**Recorded information:**
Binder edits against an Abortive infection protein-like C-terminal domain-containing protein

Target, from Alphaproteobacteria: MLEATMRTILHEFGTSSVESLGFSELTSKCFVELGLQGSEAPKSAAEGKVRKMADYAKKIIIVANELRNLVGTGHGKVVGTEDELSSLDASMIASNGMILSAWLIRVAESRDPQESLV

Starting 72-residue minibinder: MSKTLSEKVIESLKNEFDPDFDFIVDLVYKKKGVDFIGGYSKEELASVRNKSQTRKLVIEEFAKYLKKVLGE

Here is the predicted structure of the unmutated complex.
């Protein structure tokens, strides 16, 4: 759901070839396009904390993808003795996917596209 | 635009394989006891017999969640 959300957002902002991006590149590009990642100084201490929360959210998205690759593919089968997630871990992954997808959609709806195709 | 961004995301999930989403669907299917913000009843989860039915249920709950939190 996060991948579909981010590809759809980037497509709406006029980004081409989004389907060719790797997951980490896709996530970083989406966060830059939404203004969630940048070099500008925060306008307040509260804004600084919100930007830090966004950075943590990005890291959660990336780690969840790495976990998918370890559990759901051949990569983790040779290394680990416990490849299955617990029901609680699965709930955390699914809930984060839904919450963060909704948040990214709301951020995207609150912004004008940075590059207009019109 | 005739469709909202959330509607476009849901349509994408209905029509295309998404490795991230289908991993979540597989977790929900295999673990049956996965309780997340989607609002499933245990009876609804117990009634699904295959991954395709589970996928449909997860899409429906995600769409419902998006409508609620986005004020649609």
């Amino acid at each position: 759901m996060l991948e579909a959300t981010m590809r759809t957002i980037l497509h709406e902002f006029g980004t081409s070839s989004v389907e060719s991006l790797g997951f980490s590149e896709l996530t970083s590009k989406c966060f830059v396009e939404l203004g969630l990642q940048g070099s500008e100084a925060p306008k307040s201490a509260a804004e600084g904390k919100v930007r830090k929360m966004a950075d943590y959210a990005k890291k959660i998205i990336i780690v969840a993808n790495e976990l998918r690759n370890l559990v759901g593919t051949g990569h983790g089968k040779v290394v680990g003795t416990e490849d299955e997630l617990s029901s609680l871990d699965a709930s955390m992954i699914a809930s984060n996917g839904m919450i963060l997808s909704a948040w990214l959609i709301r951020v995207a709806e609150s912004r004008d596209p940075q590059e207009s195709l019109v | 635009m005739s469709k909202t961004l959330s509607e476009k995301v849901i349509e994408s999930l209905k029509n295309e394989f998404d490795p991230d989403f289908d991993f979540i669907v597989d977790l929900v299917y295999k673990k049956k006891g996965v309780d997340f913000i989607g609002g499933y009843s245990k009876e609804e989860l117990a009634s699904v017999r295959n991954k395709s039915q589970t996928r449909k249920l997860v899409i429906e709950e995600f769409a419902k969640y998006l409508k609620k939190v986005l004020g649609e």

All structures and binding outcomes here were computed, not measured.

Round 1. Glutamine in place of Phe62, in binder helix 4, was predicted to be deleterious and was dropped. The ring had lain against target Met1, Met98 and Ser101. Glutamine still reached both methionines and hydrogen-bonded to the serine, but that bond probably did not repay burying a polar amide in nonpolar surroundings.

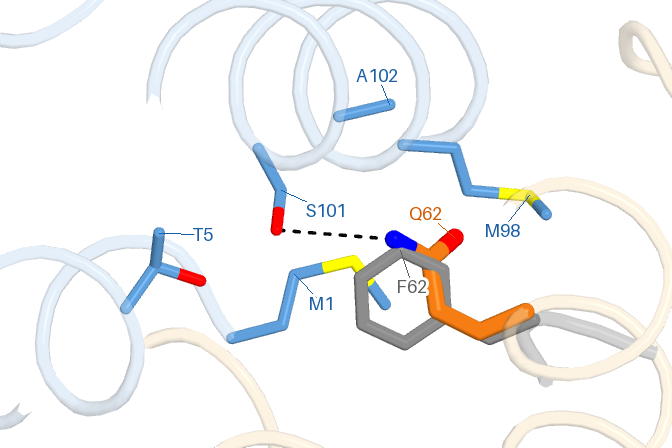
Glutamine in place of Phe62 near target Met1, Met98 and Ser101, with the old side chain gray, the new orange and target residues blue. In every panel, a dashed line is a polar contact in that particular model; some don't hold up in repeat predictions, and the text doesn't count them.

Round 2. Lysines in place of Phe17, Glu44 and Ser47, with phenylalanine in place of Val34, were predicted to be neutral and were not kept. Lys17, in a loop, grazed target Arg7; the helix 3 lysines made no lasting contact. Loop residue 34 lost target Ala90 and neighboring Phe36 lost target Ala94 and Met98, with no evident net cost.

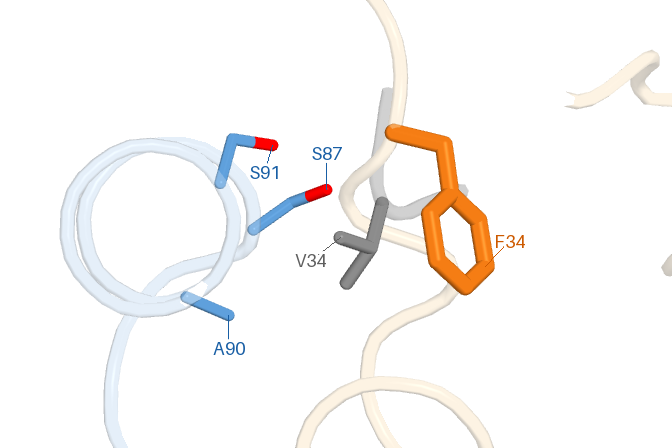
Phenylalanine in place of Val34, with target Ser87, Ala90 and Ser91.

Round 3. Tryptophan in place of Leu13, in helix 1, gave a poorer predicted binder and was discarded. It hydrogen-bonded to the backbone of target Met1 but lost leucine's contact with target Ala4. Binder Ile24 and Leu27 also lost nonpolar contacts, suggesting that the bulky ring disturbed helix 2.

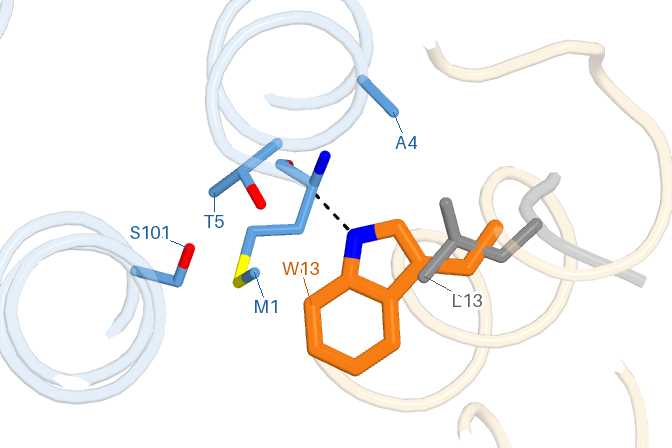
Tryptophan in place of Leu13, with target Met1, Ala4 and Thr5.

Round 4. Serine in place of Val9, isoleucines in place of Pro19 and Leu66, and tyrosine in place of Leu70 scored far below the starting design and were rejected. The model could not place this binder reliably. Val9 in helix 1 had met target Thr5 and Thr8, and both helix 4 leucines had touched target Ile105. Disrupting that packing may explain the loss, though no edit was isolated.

**Exercise:** Looking at the entries above, how many lines contain the word "Tryptophan"? Answer with the number alone.

**Response:** 2